OTTAWA – An automatic tax filing program the government is expanding got millions in benefits to people who were entitled to them, but an expert on automatic says the Canada Revenue Agency is offering only a poor substitution.

Last month, the CRA sent 500,000 invites to people, who either have never filed taxes or have a significant gap in their filing history, to the SimpleFile program which allows them to file returns over the phone, through a digital platform or on paper.

Benoit Sabourin, a spokesperson for the agency, said the goal is to get people who aren’t filing their taxes and are missing out on benefits as a result, to file a return.

“Many lower-income and vulnerable Canadians are missing out on valuable benefit and credit payments because they are not filing their income tax and benefit returns,” he said.

Sabourin said a smaller pilot program in summer 2023 saw the agency invite 118,000 people to use the service, which led to about 35,000 of those people filing a return.

Those people received $92 million in tax returns as well as benefits payments under programs like the Canada Child Benefit, the Canada Carbon Rebate and the Dental Care program.

The CRA invited 1.5 million people through SimpleFile at the start of this year and 90 per cent of those people filed a return. But the agency could not provide any data on the benefits those people received.

Jennifer Robson, an associate professor at Carleton university, has written extensively about the benefits of automatic tax filing. She said what the government is doing with SimpleFile falls well short of a real automatic tax filing program.

“This goes back to a commitment that was in budget 2023 which was actually about piloting what the budget referred to as automatic tax filing for low income and vulnerable Canadians,” she said. “This is not that. This is a sorry excuse for that.”

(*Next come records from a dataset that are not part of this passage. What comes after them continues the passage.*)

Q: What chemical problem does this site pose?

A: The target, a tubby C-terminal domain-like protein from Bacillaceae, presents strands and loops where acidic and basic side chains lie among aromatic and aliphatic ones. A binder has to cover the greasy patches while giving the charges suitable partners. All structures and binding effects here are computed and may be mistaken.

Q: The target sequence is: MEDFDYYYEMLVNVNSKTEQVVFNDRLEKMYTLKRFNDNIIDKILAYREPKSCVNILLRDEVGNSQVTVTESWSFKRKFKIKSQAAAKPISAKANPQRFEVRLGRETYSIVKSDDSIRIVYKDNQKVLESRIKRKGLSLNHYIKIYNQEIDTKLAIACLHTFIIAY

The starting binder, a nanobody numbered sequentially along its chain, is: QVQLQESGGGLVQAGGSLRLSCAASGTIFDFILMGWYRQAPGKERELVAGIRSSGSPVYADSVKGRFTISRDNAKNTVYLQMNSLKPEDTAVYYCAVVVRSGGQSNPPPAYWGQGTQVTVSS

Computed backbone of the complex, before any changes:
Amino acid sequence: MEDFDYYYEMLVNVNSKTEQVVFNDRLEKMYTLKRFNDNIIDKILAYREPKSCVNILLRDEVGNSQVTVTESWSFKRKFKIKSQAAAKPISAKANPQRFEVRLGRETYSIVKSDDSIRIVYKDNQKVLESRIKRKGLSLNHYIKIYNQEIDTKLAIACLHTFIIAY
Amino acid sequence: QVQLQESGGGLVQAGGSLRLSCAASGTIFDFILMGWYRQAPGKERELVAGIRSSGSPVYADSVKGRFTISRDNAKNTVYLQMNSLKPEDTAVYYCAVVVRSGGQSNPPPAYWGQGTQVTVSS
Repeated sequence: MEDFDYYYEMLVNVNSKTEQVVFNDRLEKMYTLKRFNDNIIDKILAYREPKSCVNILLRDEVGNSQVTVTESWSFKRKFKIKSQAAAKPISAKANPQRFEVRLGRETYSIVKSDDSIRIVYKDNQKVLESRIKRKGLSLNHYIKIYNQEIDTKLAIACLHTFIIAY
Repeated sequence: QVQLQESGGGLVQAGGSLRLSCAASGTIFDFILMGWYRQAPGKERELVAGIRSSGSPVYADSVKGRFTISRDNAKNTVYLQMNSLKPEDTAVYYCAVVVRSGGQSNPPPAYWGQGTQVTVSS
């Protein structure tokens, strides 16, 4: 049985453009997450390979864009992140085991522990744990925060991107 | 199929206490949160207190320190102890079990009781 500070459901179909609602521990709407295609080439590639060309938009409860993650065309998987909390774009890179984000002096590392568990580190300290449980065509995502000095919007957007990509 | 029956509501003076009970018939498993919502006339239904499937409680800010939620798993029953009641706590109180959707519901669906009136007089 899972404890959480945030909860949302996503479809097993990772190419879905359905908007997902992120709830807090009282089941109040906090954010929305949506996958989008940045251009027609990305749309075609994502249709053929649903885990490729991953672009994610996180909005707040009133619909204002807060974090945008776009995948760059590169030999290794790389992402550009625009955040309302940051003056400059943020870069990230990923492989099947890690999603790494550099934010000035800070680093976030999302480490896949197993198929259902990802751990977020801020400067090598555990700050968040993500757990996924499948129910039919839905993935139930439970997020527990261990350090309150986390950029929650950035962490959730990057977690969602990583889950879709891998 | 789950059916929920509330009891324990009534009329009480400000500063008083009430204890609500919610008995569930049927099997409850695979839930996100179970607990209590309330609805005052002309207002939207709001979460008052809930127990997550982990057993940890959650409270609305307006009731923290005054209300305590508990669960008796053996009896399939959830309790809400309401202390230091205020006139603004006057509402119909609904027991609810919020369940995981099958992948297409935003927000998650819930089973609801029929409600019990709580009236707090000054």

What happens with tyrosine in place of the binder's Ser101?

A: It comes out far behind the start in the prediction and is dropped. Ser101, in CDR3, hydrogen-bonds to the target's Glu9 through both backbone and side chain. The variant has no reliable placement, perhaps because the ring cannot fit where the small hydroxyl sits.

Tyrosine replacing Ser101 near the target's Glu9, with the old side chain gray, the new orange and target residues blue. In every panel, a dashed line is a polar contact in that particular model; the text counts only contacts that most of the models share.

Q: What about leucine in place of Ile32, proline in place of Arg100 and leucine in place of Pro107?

It’s really not going to move the needle in terms of addressing some of the barriers to tax filing

SimpleFile makes it easier for people to file, but doesn’t include what some countries do which is to have a pre-populated return, with information the CRA already has on hand.

Robson points to a report from the Parliamentary Budget Officer that looked at what happened after Canadians were contacted about SimpleFile by the CRA. The PBO found that while 90 per cent of people did file returns after being contacted, only seven per cent used SimpleFile to actually file their return.

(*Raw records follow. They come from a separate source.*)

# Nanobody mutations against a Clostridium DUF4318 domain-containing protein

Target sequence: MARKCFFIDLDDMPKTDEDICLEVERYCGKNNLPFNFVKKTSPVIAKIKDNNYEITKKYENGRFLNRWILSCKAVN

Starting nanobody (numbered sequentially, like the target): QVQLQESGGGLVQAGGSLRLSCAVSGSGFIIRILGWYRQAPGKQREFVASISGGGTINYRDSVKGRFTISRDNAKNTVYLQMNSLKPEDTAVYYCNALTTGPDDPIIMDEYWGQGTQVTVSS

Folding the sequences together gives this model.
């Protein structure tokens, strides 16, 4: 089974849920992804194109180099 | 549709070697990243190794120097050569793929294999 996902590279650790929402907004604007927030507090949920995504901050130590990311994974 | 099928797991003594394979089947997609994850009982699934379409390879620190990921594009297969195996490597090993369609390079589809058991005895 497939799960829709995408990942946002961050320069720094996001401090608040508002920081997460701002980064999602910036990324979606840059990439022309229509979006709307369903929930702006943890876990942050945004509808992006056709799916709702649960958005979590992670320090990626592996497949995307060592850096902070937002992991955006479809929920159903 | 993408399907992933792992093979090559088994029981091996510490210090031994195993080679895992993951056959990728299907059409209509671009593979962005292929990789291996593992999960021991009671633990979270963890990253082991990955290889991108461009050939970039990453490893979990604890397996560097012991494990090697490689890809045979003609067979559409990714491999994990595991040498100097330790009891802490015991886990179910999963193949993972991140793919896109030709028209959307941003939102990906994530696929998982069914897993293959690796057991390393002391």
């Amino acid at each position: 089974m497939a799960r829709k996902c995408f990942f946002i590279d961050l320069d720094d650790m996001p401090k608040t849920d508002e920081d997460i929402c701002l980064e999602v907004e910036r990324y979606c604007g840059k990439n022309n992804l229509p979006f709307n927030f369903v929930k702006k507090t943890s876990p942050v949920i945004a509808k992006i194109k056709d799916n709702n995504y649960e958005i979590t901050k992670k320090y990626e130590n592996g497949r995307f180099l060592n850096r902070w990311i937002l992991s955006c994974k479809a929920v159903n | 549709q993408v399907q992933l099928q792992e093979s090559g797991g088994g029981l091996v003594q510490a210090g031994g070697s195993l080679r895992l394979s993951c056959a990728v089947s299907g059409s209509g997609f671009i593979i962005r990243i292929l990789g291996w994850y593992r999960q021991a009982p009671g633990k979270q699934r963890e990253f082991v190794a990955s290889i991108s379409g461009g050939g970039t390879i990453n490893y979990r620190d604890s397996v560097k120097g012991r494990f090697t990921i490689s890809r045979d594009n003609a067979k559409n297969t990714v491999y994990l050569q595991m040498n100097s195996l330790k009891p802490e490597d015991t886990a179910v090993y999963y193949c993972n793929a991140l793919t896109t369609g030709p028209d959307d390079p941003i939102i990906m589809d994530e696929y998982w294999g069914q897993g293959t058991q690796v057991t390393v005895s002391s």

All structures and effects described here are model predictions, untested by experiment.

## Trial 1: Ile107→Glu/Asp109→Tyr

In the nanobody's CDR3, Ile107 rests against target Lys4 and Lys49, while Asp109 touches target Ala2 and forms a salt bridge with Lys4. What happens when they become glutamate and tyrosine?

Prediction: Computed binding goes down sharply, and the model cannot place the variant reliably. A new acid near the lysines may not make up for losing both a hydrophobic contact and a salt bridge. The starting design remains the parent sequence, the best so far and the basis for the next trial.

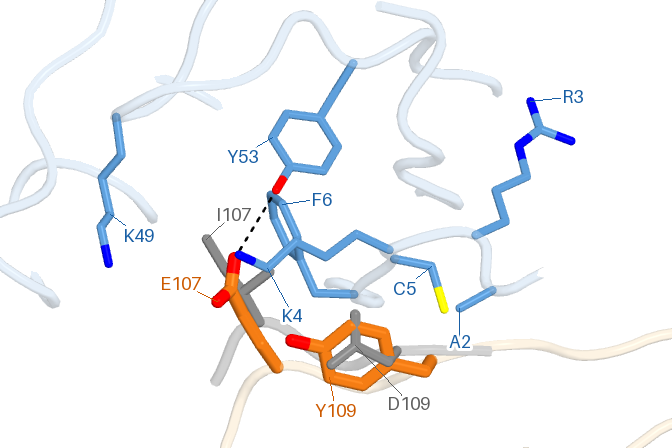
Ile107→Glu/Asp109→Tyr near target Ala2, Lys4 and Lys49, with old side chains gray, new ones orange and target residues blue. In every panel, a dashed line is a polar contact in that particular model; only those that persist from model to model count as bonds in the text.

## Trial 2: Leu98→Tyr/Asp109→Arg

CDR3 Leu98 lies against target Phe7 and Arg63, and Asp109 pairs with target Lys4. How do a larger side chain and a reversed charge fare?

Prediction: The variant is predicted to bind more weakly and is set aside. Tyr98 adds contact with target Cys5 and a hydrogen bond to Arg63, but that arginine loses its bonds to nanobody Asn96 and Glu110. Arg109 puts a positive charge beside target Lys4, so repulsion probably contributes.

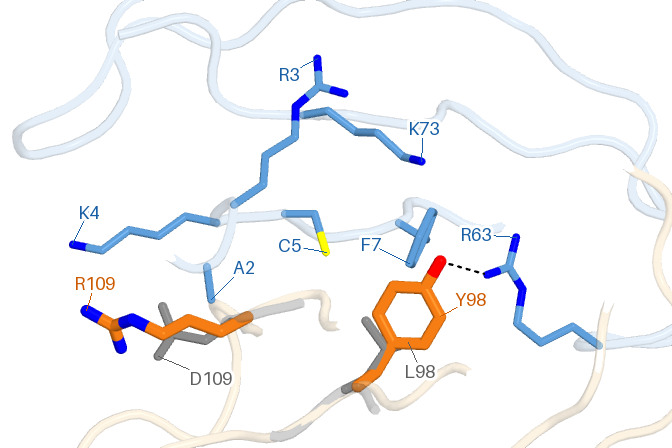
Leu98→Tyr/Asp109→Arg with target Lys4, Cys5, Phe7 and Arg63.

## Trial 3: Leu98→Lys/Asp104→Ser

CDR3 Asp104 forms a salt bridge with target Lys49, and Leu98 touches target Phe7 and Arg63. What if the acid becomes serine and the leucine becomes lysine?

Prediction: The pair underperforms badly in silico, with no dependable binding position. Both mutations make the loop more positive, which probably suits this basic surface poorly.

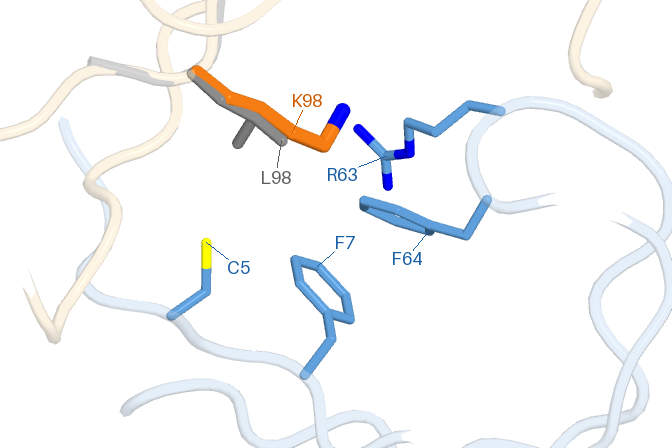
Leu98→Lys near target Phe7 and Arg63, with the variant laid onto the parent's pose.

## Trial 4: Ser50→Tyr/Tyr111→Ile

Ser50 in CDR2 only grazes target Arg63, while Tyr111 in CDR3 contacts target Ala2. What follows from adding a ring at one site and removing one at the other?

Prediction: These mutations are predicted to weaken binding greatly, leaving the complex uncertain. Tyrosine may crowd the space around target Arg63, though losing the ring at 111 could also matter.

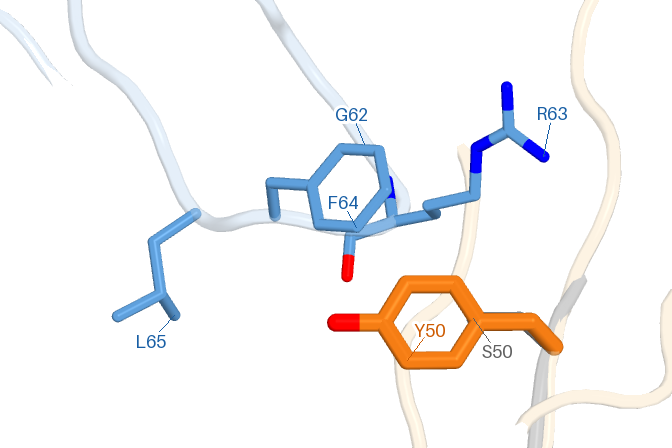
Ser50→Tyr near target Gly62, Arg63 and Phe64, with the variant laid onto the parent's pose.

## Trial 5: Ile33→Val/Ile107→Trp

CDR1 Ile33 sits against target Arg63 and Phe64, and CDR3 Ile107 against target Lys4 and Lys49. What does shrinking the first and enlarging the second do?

“They actually broke down what people did after they got invited to use Simplefile and the vast majority, like the largest share, ended up going to a paid tax preparer,” she said.

Robson said people who are low-income are going to a tax preparer for simple returns or spending money they may not have for a service they likely don’t need.

“I’m not saying it’s wrong to do this. I’m just saying it’s really not going to move the needle in terms of addressing some of the barriers to tax filing for people,” she said.

Robson said with employer provided T4s and other documentation the CRA has a lot of the information it needs already to automatically file a tax return for many Canadians.

“It’s not necessarily that we could do universal automatic filing for every Canadian right away, but our analysis suggests it’s about a third of all Canadians who have a simple enough tax situation that the CRA has all the info they need now and could do a pre-populated return.”

Robson said the CRA has typically viewed it as a success to get Canadians to file a return and receive benefits regardless of how they do it, but she said that misses the costs of filing a return.

“That really overlooks the costs of filing in terms of software fees, tax preparation fees, time,” she said. “So, I think it actually does matter how people file, especially people who are low and modest income.”

The PBO’s report on the idea of a fully automatic tax return system estimated it would cost the government about $65 million by the end of this decade in administrative costs. The larger cost for the government would be paying out all of the benefits that currently go unclaimed, which the PBO estimated at $1.8 billion.

Robson said that could just be the beginning though of benefits that people do not receive because they fail to file a tax return.

“What is harder to estimate, and would increase that number significantly, is once you factor in all the people who aren’t getting, for example, subsidized daycare because they don’t have proof of income, all the people who can’t get the dental benefit because they didn’t file a return, when the disability benefit rolls out next year, if you don’t file a return, you don’t get the benefit.”

The CRA committed to having two million people invited to the SimpleFile system by 2025, which the agency says it is on track to meet. The government estimated about 12 per cent of Canadians don’t file a tax return.